╭──
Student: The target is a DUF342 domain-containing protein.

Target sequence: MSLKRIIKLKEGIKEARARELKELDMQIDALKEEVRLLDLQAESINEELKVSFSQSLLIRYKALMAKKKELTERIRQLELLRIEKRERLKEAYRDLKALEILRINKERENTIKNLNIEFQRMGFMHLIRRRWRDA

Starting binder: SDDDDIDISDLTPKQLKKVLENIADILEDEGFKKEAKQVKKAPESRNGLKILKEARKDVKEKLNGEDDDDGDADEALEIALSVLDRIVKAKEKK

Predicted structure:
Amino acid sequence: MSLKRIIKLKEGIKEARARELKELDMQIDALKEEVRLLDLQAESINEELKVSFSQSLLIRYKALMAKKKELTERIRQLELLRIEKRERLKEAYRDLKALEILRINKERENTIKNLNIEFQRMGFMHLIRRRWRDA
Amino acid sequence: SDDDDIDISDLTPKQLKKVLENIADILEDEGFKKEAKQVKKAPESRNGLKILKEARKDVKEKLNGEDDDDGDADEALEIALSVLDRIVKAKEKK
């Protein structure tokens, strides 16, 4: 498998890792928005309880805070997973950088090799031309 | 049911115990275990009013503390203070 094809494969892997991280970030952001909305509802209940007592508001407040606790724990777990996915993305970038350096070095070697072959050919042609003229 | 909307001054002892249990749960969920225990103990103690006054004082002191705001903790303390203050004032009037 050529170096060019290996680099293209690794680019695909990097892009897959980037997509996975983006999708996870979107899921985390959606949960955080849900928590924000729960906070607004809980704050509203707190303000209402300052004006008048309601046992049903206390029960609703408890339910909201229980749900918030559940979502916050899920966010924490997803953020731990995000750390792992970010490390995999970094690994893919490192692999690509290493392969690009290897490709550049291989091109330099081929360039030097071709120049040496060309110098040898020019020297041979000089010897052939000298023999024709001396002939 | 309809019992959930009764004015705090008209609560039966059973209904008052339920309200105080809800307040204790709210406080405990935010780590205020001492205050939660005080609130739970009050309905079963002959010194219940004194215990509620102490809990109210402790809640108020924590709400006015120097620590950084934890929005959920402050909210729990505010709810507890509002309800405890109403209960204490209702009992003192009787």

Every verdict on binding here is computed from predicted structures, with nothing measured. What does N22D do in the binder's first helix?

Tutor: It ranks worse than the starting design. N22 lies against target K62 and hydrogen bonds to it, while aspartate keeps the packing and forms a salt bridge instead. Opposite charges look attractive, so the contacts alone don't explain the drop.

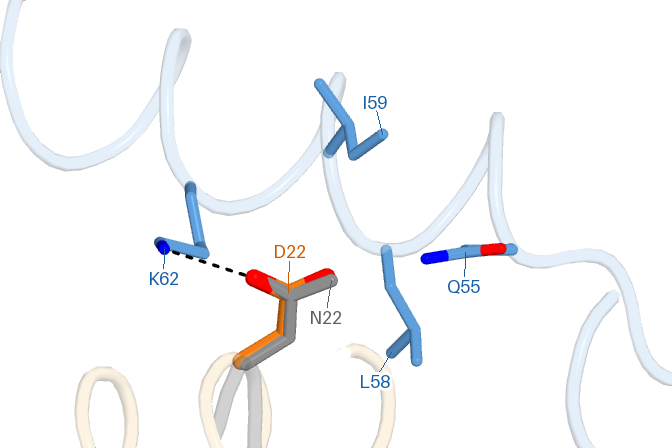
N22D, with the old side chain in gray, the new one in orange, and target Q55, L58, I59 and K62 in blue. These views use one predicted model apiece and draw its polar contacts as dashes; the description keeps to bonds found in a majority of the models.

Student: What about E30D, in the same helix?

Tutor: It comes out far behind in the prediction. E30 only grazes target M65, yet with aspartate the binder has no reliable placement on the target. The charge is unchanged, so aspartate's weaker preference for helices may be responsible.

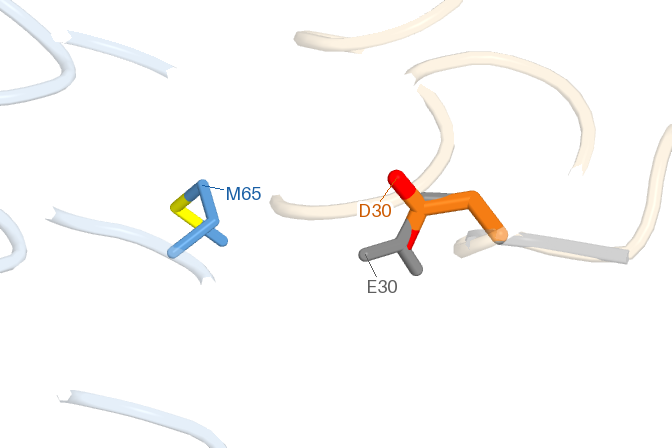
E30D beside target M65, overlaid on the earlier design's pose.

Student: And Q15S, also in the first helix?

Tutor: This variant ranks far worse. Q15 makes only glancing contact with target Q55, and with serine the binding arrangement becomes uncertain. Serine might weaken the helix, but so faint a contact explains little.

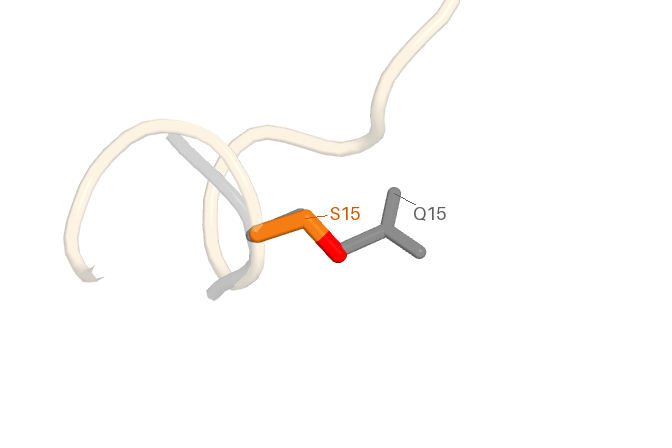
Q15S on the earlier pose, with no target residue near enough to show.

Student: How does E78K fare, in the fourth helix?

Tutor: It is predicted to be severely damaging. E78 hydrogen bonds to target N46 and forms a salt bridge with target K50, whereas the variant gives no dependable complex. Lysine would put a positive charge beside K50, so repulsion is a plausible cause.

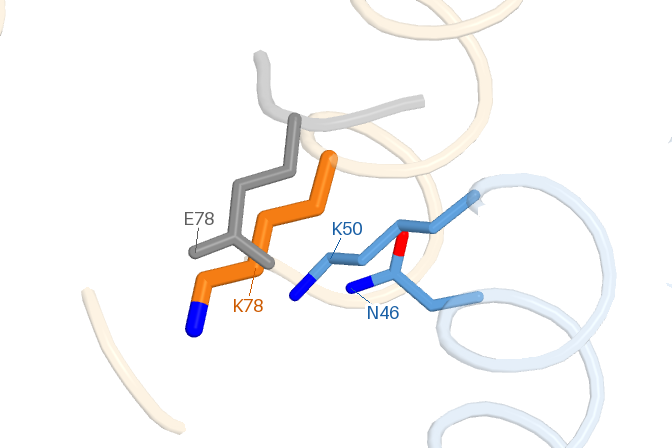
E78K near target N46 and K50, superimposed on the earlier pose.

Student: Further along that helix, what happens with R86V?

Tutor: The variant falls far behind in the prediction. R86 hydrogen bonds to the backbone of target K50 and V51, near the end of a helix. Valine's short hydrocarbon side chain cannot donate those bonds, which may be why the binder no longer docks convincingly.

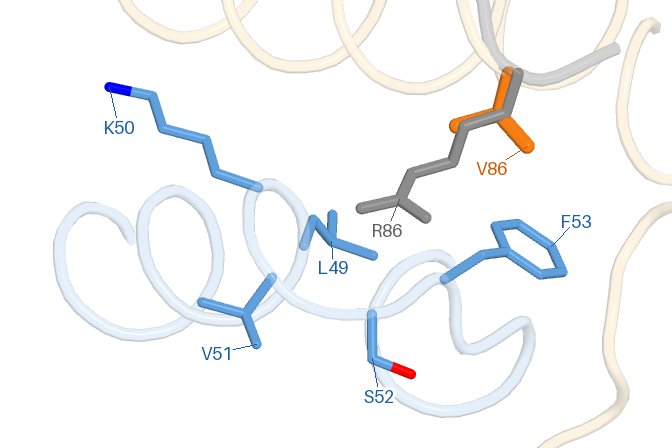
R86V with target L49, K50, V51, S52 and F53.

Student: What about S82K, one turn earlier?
╰──
- [EXERCISE BRIEF]: Wherever the string "near" shows up in the material, copy the line that holds it.

- [RESULT FOR THIS TASK]:
Q15S on the earlier pose, with no target residue near enough to show.
E78K near target N46 and K50, superimposed on the earlier pose.
Tutor: The variant falls far behind in the prediction. R86 hydrogen bonds to the backbone of target K50 and V51, near the end of a helix. Valine's short hydrocarbon side chain cannot donate those bonds, which may be why the binder no longer docks convincingly.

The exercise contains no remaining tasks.